> _Your instructions_:
Each line of data below must be printed exactly as written, with any pictures removed.

> _Records provided_:
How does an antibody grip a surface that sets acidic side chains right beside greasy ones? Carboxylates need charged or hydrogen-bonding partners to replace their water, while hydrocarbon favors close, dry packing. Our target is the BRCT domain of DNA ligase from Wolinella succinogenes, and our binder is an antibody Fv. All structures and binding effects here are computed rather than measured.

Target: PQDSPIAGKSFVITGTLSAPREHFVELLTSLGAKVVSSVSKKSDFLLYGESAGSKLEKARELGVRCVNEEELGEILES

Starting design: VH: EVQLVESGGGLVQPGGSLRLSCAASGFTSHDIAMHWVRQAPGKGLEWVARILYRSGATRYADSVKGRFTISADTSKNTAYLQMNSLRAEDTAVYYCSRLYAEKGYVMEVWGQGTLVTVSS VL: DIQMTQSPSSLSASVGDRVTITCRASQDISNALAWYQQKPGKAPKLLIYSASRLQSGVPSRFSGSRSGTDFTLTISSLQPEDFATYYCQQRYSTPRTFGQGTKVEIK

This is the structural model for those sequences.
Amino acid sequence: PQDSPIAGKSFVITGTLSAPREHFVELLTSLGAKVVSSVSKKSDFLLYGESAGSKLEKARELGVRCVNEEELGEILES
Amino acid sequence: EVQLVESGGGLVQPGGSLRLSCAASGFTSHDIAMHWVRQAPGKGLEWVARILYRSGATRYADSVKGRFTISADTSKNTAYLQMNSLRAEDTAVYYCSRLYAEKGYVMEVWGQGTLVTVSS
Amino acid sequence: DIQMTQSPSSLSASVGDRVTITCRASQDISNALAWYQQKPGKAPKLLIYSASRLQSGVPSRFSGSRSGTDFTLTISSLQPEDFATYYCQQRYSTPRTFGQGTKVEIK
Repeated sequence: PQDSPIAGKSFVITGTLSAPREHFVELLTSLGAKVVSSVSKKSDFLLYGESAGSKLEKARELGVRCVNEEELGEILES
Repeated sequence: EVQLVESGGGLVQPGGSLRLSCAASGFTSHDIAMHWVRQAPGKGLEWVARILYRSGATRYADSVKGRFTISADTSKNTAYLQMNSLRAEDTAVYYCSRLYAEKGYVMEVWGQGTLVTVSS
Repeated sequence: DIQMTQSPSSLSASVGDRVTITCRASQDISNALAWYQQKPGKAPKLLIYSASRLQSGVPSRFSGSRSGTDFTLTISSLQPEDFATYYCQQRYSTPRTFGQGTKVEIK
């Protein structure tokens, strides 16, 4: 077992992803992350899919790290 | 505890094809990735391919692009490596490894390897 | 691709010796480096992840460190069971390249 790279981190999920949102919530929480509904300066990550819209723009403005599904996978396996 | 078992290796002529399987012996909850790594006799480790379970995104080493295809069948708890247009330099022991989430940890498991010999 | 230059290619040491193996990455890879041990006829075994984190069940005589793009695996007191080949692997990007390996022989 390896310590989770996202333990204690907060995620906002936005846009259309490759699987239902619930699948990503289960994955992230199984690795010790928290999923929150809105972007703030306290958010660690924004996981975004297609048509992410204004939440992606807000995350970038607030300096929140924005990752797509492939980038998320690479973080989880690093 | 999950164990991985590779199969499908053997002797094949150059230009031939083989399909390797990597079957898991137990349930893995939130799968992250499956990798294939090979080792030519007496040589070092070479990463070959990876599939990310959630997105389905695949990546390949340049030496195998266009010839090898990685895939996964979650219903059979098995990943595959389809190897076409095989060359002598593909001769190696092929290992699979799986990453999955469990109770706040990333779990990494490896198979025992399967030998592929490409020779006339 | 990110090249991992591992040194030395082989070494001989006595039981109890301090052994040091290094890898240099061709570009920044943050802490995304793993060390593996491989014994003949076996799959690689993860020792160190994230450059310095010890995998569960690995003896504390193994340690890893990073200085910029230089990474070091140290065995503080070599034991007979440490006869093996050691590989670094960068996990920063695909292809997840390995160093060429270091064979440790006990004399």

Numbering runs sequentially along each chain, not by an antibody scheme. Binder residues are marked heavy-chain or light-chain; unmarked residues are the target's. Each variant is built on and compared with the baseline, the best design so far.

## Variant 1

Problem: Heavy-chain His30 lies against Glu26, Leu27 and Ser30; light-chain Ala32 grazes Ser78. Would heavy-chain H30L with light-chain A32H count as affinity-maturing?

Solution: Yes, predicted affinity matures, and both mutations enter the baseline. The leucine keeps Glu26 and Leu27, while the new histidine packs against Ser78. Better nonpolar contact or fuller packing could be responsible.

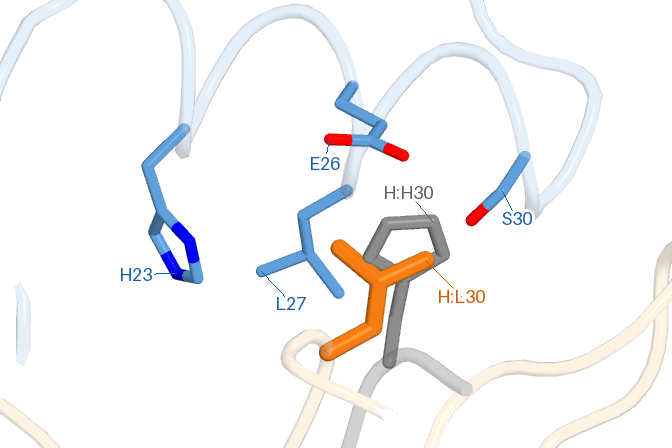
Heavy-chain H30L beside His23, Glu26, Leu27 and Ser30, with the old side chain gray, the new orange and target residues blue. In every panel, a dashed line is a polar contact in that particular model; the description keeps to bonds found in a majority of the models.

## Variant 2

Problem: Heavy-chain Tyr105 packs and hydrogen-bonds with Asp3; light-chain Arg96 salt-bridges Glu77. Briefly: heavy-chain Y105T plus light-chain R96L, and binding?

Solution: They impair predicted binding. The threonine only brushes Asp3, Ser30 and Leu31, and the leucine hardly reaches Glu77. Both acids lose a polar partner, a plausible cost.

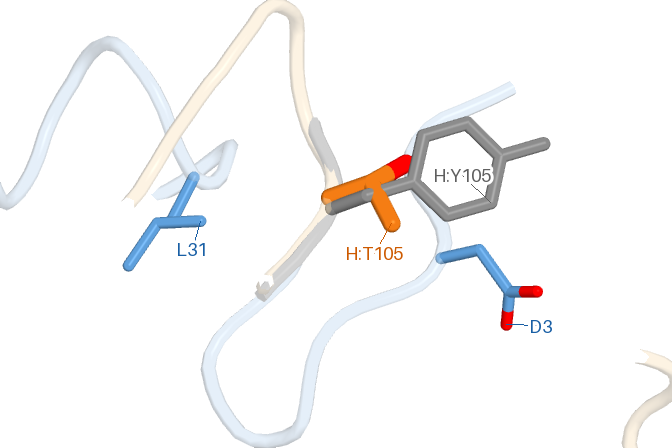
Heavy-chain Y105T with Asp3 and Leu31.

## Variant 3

> _Reply_:
How does an antibody grip a surface that sets acidic side chains right beside greasy ones? Carboxylates need charged or hydrogen-bonding partners to replace their water, while hydrocarbon favors close, dry packing. Our target is the BRCT domain of DNA ligase from Wolinella succinogenes, and our binder is an antibody Fv. All structures and binding effects here are computed rather than measured.

Target: PQDSPIAGKSFVITGTLSAPREHFVELLTSLGAKVVSSVSKKSDFLLYGESAGSKLEKARELGVRCVNEEELGEILES

Starting design: VH: EVQLVESGGGLVQPGGSLRLSCAASGFTSHDIAMHWVRQAPGKGLEWVARILYRSGATRYADSVKGRFTISADTSKNTAYLQMNSLRAEDTAVYYCSRLYAEKGYVMEVWGQGTLVTVSS VL: DIQMTQSPSSLSASVGDRVTITCRASQDISNALAWYQQKPGKAPKLLIYSASRLQSGVPSRFSGSRSGTDFTLTISSLQPEDFATYYCQQRYSTPRTFGQGTKVEIK

This is the structural model for those sequences.
Amino acid sequence: PQDSPIAGKSFVITGTLSAPREHFVELLTSLGAKVVSSVSKKSDFLLYGESAGSKLEKARELGVRCVNEEELGEILES
Amino acid sequence: EVQLVESGGGLVQPGGSLRLSCAASGFTSHDIAMHWVRQAPGKGLEWVARILYRSGATRYADSVKGRFTISADTSKNTAYLQMNSLRAEDTAVYYCSRLYAEKGYVMEVWGQGTLVTVSS
Amino acid sequence: DIQMTQSPSSLSASVGDRVTITCRASQDISNALAWYQQKPGKAPKLLIYSASRLQSGVPSRFSGSRSGTDFTLTISSLQPEDFATYYCQQRYSTPRTFGQGTKVEIK
Repeated sequence: PQDSPIAGKSFVITGTLSAPREHFVELLTSLGAKVVSSVSKKSDFLLYGESAGSKLEKARELGVRCVNEEELGEILES
Repeated sequence: EVQLVESGGGLVQPGGSLRLSCAASGFTSHDIAMHWVRQAPGKGLEWVARILYRSGATRYADSVKGRFTISADTSKNTAYLQMNSLRAEDTAVYYCSRLYAEKGYVMEVWGQGTLVTVSS
Repeated sequence: DIQMTQSPSSLSASVGDRVTITCRASQDISNALAWYQQKPGKAPKLLIYSASRLQSGVPSRFSGSRSGTDFTLTISSLQPEDFATYYCQQRYSTPRTFGQGTKVEIK
């Protein structure tokens, strides 16, 4: 077992992803992350899919790290 | 505890094809990735391919692009490596490894390897 | 691709010796480096992840460190069971390249 790279981190999920949102919530929480509904300066990550819209723009403005599904996978396996 | 078992290796002529399987012996909850790594006799480790379970995104080493295809069948708890247009330099022991989430940890498991010999 | 230059290619040491193996990455890879041990006829075994984190069940005589793009695996007191080949692997990007390996022989 390896310590989770996202333990204690907060995620906002936005846009259309490759699987239902619930699948990503289960994955992230199984690795010790928290999923929150809105972007703030306290958010660690924004996981975004297609048509992410204004939440992606807000995350970038607030300096929140924005990752797509492939980038998320690479973080989880690093 | 999950164990991985590779199969499908053997002797094949150059230009031939083989399909390797990597079957898991137990349930893995939130799968992250499956990798294939090979080792030519007496040589070092070479990463070959990876599939990310959630997105389905695949990546390949340049030496195998266009010839090898990685895939996964979650219903059979098995990943595959389809190897076409095989060359002598593909001769190696092929290992699979799986990453999955469990109770706040990333779990990494490896198979025992399967030998592929490409020779006339 | 990110090249991992591992040194030395082989070494001989006595039981109890301090052994040091290094890898240099061709570009920044943050802490995304793993060390593996491989014994003949076996799959690689993860020792160190994230450059310095010890995998569960690995003896504390193994340690890893990073200085910029230089990474070091140290065995503080070599034991007979440490006869093996050691590989670094960068996990920063695909292809997840390995160093060429270091064979440790006990004399």

Numbering runs sequentially along each chain, not by an antibody scheme. Binder residues are marked heavy-chain or light-chain; unmarked residues are the target's. Each variant is built on and compared with the baseline, the best design so far.

## Variant 1

Problem: Heavy-chain His30 lies against Glu26, Leu27 and Ser30; light-chain Ala32 grazes Ser78. Would heavy-chain H30L with light-chain A32H count as affinity-maturing?

Solution: Yes, predicted affinity matures, and both mutations enter the baseline. The leucine keeps Glu26 and Leu27, while the new histidine packs against Ser78. Better nonpolar contact or fuller packing could be responsible.

Heavy-chain H30L beside His23, Glu26, Leu27 and Ser30, with the old side chain gray, the new orange and target residues blue. In every panel, a dashed line is a polar contact in that particular model; the description keeps to bonds found in a majority of the models.

## Variant 2

Problem: Heavy-chain Tyr105 packs and hydrogen-bonds with Asp3; light-chain Arg96 salt-bridges Glu77. Briefly: heavy-chain Y105T plus light-chain R96L, and binding?

Solution: They impair predicted binding. The threonine only brushes Asp3, Ser30 and Leu31, and the leucine hardly reaches Glu77. Both acids lose a polar partner, a plausible cost.

Heavy-chain Y105T with Asp3 and Leu31.

## Variant 3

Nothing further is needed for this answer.